Of course, Bitcoin and other cryptos have their own ecosystem of exchanges, derivatives, custodians, payment channels, tickers, etc., etc. But so what? Cryptos are like chips in a casino.

You can make money or lose money gambling with the chips. But if you walk outside with chips in your pocket, they’re worthless. You can change tables at the casino but you can’t leave the casino. Chips only have value inside. If you want to spend money outside, you have to visit the cashier first to cash in your chips. The cashier is the portal from the crypto world to the real world of money.

That’s why the FDIC took over Signature Bank on Sunday, March 12, when they shut down Silicon Valley Bank. Signature Bank was no worse off than a lot of other banks. If it had survived until Monday, March 13, it would have been rescued by the Federal Reserve’s Bank Term Funding Program (BTFP) along with the entire U.S. banking system.
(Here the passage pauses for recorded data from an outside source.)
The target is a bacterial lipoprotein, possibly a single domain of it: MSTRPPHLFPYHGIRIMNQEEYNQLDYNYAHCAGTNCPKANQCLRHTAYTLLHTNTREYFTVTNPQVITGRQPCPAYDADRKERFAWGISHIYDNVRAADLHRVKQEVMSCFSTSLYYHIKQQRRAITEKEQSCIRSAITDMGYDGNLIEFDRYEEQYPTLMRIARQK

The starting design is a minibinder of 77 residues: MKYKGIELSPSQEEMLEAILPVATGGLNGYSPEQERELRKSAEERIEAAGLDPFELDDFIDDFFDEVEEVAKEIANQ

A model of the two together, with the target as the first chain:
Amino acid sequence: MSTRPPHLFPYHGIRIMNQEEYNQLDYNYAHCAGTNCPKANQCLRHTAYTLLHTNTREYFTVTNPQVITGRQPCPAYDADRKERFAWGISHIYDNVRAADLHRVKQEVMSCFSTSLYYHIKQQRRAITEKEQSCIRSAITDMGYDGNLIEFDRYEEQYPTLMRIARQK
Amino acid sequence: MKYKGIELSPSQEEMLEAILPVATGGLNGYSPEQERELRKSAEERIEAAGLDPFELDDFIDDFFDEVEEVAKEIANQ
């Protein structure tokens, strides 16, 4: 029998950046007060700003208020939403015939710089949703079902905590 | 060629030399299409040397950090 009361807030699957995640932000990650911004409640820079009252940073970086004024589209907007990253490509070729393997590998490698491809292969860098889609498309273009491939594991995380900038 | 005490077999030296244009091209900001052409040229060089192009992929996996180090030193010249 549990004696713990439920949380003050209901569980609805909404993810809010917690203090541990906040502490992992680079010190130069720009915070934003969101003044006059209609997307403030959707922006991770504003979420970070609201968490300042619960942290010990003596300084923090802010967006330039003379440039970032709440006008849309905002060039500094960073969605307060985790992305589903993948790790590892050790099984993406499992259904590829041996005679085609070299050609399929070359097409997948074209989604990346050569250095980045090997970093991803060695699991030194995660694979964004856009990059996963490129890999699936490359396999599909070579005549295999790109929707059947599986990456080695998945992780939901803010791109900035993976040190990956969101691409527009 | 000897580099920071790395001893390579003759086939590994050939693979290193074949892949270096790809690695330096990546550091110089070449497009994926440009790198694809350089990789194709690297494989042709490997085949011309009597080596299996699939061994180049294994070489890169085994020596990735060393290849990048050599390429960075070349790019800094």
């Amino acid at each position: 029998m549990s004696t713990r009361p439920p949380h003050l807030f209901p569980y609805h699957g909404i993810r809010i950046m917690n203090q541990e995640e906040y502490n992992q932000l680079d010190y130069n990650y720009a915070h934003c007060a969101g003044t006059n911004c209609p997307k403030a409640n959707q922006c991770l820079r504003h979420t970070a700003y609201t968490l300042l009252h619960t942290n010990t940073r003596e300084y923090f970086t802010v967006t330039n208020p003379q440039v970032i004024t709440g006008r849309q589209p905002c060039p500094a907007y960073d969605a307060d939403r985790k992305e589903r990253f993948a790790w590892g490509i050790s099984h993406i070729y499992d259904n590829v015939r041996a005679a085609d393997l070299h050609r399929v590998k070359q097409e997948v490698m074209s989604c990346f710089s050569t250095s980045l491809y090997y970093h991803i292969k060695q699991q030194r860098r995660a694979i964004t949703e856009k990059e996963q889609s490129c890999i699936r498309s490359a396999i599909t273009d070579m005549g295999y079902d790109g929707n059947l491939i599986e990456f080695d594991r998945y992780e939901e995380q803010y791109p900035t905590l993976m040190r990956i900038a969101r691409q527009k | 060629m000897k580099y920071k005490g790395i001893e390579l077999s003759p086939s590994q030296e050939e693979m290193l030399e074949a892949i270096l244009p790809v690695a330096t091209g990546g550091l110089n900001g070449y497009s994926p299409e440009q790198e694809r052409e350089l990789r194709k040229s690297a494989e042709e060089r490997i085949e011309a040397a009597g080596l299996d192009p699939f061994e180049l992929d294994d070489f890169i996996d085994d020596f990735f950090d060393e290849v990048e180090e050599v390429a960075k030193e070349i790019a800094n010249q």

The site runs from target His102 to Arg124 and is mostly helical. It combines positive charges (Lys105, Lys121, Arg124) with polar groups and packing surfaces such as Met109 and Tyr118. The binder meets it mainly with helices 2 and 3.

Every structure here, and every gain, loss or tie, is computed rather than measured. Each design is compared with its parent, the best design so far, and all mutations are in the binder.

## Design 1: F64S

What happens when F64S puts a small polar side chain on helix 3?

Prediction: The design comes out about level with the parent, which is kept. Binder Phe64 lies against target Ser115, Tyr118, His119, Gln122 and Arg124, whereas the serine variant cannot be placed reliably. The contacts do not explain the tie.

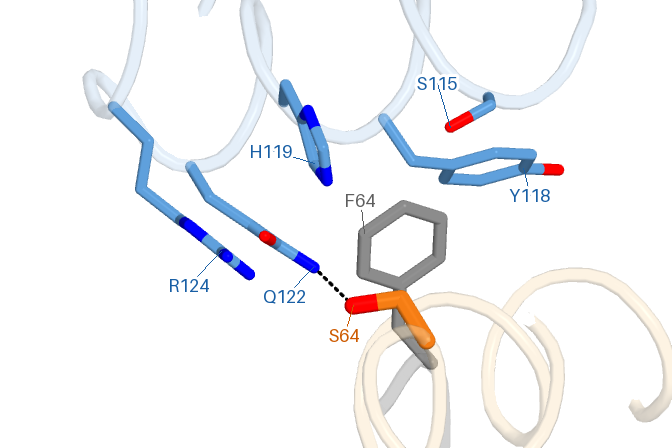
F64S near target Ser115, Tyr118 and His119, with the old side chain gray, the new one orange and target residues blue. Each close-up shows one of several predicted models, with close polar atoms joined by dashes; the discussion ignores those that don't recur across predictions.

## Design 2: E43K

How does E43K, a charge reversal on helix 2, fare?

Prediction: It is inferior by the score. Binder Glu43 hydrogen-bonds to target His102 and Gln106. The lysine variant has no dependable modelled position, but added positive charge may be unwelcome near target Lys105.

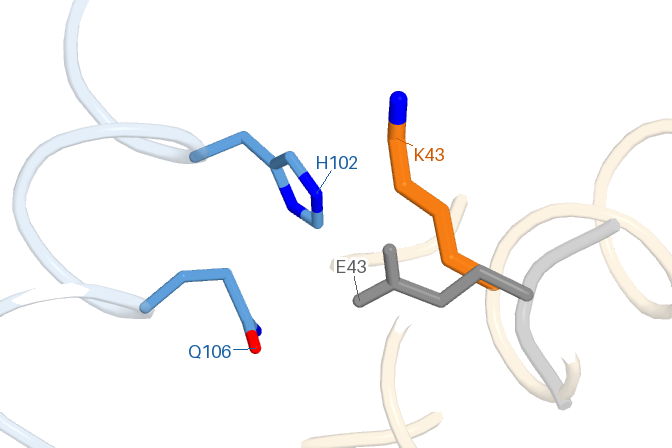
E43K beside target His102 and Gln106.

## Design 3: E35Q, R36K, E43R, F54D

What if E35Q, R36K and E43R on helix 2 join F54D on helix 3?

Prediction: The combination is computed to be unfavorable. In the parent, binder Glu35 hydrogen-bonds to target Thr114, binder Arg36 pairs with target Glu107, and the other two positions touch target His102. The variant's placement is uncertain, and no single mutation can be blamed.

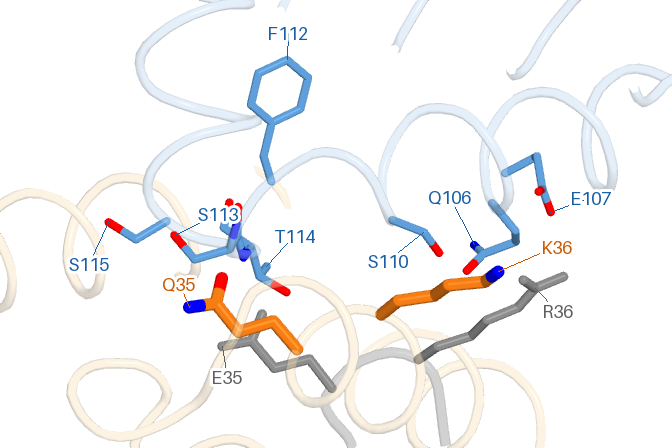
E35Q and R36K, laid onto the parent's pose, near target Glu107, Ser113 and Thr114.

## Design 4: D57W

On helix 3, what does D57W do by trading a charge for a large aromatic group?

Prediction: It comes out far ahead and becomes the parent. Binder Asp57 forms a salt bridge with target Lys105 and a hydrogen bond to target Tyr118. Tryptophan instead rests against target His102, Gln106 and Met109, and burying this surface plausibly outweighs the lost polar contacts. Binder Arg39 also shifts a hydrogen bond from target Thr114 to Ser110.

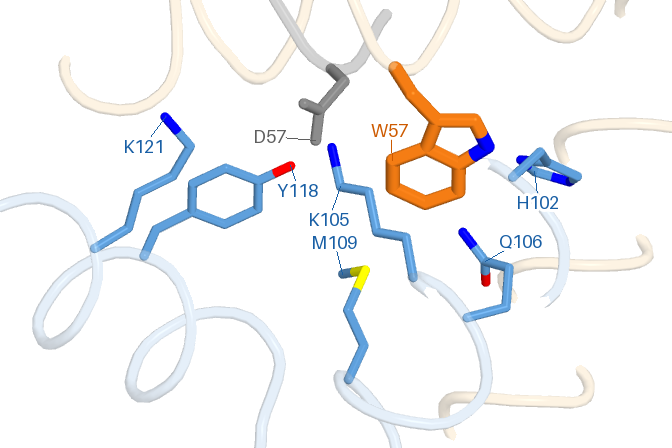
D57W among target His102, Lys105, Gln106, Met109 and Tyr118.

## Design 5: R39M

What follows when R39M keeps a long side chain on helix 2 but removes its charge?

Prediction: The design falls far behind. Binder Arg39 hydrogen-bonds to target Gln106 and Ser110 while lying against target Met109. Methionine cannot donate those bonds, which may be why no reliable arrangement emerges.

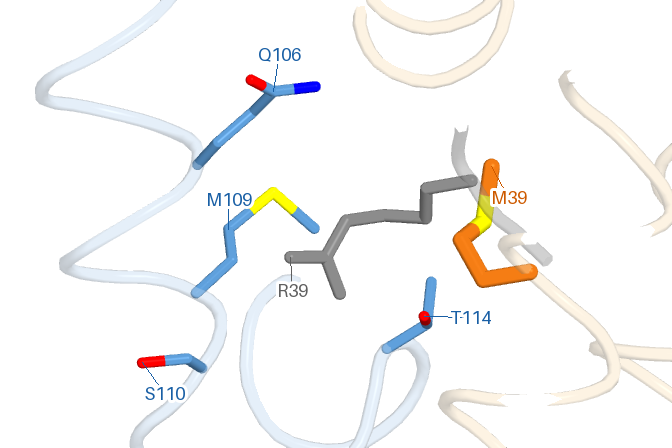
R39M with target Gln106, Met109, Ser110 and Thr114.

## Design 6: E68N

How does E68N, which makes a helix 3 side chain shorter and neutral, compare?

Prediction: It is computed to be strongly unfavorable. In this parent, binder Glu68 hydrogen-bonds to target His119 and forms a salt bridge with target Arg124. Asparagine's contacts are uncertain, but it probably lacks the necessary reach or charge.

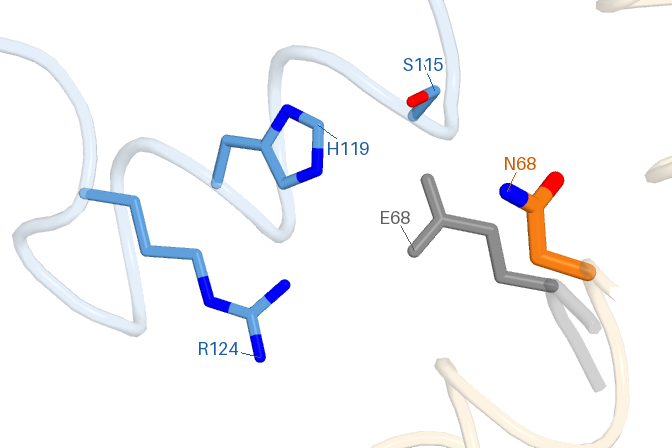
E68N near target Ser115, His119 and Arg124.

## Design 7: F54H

Why did Signature Bank get whacked under those circumstances?

Signature Bank got whacked because it was offering a portal to the crypto world called Signet. Once the FDIC announced a blanket deposit guarantee and the Fed offered an unlimited ability to swap bonds for cash at par, Signature would have been fine like any other bank.
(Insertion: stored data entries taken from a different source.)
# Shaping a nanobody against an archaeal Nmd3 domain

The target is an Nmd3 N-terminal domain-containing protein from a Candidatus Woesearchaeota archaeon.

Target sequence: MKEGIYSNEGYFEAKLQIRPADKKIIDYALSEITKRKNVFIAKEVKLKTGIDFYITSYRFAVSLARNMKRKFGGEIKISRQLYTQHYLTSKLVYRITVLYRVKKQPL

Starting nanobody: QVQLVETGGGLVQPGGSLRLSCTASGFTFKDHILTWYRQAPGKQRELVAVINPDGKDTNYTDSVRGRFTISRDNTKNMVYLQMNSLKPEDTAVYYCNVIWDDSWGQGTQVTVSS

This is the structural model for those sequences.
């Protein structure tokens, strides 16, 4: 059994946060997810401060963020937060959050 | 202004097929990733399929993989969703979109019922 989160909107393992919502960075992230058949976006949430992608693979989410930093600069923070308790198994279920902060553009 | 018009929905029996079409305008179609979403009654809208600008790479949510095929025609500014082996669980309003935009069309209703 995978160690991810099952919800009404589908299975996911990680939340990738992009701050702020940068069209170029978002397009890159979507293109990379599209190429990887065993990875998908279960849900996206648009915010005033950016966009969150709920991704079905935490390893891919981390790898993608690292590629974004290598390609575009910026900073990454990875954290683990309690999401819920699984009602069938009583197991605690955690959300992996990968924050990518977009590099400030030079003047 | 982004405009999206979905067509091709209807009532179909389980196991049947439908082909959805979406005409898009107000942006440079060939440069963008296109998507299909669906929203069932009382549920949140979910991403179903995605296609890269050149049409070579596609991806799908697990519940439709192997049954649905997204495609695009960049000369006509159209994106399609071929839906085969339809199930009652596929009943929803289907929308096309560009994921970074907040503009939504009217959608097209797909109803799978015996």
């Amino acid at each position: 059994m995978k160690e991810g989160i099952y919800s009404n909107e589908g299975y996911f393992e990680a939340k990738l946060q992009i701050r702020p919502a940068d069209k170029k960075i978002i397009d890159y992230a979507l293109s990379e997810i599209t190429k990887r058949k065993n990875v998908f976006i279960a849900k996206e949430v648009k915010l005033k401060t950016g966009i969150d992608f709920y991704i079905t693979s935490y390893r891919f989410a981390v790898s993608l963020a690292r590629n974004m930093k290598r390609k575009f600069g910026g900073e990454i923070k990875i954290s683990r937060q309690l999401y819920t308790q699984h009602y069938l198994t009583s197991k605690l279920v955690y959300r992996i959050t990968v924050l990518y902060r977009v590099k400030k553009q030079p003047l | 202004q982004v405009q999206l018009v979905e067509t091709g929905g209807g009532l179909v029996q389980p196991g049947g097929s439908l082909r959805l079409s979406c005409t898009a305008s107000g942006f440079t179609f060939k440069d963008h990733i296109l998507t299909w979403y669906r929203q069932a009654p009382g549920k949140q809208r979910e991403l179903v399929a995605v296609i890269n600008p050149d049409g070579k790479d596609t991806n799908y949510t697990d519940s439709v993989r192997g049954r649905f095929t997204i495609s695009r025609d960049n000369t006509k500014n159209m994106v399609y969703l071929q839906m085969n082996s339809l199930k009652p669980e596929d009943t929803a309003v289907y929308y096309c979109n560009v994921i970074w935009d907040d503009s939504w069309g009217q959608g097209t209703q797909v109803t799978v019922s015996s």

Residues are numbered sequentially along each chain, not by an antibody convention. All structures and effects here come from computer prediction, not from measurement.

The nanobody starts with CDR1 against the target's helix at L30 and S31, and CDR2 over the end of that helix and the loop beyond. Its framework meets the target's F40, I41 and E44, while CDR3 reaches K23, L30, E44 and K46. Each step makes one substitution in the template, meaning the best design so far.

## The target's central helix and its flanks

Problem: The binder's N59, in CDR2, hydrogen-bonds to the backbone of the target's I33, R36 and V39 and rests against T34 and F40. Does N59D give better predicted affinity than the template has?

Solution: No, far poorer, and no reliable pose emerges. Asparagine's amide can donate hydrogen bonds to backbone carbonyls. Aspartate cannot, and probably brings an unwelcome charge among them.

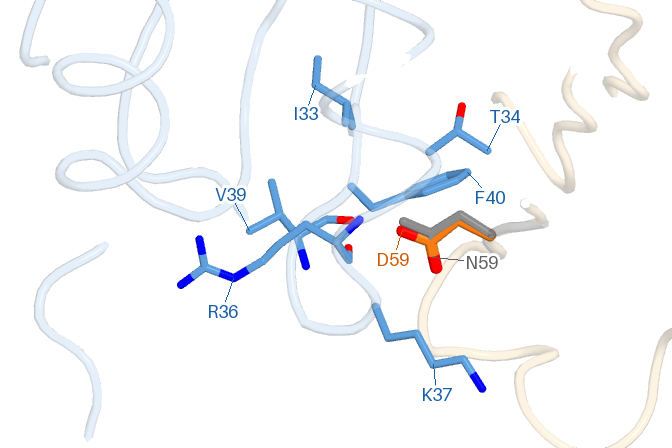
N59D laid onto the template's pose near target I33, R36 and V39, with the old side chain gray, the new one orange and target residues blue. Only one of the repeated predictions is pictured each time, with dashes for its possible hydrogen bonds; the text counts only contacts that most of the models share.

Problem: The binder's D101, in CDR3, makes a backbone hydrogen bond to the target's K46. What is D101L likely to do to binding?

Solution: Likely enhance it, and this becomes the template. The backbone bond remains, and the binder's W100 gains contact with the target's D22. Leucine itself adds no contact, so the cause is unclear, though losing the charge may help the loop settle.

Yellen just used a panicked weekend to wipe out the Signet portal. As Rahm Emanuel said, never let a crisis go to waste. This is one example of how crypto is getting strangled globally. CBDCs are being set up to replace cryptos as a digital currency.

As for gold, you can manipulate the price for short periods of time by dumping gold, painting the tape, acting in concert, etc. But those techniques are not sustainable (unless you want to sell all your gold, in which case you end up with no gold and the market still goes its way).
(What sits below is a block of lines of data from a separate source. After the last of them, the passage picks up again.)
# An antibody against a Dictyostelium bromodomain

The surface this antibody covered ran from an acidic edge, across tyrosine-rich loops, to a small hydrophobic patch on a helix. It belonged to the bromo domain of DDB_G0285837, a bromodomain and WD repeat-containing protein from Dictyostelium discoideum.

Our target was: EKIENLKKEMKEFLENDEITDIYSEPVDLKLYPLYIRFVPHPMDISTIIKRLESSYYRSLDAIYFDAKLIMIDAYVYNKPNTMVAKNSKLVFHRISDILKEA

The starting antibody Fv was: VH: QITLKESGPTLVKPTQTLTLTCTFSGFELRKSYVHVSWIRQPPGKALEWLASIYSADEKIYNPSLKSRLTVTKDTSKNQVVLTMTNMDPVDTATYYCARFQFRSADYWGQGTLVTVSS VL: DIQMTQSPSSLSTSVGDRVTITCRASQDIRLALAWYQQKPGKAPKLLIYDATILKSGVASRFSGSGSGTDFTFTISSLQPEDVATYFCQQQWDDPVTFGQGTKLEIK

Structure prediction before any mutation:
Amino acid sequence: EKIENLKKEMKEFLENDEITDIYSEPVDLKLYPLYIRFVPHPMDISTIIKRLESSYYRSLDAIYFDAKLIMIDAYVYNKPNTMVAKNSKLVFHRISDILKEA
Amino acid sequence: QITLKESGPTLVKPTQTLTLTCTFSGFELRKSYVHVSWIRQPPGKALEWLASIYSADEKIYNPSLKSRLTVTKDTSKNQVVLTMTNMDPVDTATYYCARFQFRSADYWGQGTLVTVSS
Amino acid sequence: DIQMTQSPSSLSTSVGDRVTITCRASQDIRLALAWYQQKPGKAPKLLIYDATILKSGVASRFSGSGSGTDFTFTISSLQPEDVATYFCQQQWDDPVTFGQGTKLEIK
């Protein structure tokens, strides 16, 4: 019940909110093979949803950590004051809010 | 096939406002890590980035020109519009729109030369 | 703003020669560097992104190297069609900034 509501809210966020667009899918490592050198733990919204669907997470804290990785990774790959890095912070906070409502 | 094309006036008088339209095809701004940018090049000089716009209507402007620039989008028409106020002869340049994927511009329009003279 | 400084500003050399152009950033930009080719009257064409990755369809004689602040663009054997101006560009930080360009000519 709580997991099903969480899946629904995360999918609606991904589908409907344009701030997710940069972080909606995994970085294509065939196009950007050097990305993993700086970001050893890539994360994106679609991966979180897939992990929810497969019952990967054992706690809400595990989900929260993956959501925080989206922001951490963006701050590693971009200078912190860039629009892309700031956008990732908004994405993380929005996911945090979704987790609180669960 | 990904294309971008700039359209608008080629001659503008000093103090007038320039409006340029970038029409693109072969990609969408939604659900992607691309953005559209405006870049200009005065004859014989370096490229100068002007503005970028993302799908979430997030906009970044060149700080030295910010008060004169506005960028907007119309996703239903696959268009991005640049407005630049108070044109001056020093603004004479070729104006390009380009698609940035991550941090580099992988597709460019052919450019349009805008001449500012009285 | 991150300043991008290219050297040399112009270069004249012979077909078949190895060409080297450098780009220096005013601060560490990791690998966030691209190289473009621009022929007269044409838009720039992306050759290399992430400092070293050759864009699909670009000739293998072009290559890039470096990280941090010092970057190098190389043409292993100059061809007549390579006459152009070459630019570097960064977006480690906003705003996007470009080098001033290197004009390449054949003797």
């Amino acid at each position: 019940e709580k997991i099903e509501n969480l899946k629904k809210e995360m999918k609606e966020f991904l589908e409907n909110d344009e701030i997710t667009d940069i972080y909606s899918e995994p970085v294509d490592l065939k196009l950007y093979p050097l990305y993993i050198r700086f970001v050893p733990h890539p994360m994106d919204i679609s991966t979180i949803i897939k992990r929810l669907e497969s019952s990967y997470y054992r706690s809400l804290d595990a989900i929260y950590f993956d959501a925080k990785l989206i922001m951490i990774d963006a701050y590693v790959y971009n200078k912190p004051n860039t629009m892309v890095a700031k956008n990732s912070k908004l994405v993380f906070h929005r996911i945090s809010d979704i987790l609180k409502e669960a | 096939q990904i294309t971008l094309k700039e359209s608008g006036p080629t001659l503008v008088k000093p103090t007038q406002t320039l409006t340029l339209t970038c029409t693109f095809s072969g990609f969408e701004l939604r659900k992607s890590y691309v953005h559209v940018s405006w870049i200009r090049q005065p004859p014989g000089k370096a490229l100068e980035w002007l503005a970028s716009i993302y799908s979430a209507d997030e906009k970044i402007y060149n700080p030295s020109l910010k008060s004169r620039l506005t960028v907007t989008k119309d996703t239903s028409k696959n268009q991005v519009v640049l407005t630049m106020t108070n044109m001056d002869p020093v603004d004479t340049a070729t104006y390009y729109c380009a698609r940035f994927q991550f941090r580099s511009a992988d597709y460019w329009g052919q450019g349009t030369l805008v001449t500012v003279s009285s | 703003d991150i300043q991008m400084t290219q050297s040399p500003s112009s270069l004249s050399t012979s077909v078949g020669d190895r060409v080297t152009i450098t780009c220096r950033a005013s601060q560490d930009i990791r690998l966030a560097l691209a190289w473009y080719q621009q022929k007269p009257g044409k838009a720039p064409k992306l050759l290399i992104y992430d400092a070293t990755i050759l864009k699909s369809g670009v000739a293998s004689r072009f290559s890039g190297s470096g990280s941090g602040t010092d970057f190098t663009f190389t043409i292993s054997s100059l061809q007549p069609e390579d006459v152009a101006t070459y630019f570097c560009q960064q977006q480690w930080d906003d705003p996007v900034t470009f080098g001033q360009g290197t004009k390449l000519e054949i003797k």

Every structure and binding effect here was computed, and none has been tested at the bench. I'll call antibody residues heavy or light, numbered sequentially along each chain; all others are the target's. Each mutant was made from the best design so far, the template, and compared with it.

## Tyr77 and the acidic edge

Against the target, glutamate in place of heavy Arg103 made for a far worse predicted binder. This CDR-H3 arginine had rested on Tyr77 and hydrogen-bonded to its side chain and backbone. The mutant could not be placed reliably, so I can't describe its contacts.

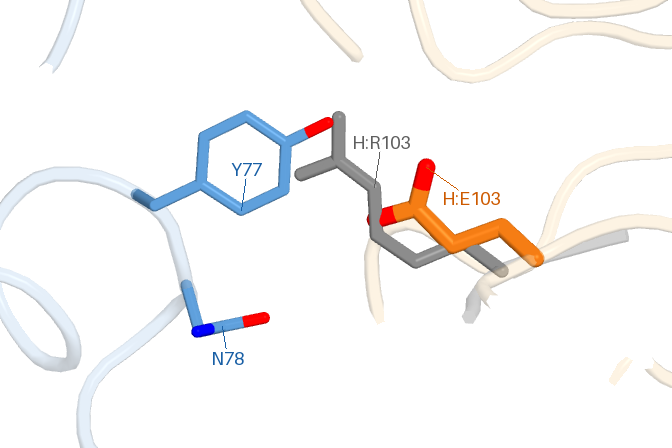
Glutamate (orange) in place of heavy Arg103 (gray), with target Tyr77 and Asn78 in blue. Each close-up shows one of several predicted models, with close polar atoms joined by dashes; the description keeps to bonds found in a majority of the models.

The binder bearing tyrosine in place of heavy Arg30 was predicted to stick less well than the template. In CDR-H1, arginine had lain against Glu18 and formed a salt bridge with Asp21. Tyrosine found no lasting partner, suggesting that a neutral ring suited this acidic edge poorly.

The London Gold Pool price rigging agreement collapsed in 1968. British Chancellor of the Exchequer Gordon Brown sold almost half of the U.K.’s gold in 1999 at a near 50-year low, a notorious effort at price manipulation known as Brown’s Bottom.

Both are good examples of how manipulation always fails in the end. The government could try a replay of FDR’s gold confiscation from 1933, but it won’t work this time because there’s no trust in the government’s promises.

There are many reasons for this. No one trusts the government today, whereas in 1933 there was a belief that FDR knew what he was doing and was trying to end the Great Depression. COVID is a good example of how people were lied to about vaccines, masks, etc.

The rule today is “Don’t get fooled again.’ No one will surrender their gold except perhaps Democrats still wearing masks. But they don’t have any gold to begin with.

The other reason gold confiscation won’t work is that gold is not fixed in price as it was in 1933. Very few saw the dollar devaluation from $20/oz to $35/oz of gold coming that FDR orchestrated in 1933.

That gold price increase (really a dollar devaluation) wasn’t announced until months after the confiscation. It was the ultimate in insider trading organized by FDR. Informed citizens won’t fall for that a second time.

In a non-pegged market as we have today, the crisis will come first and gold will go to $5,000 or $10,000 per ounce or higher before the government gets around to an attempted confiscation. By that point the damage is done and gold owners have their winnings.

How should everyday Americans evaluate the crisis choice between gold and cryptos as alternatives to the dollar? Ask the following questions:

Is crypto getting whacked by governments? Yes. Can gold be manipulated in the long-run? No.

Those questions and answers really answer the bigger question of how to survive the collapse of the dollar.

Gold works. Crypto doesn’t. ‘Nuff said.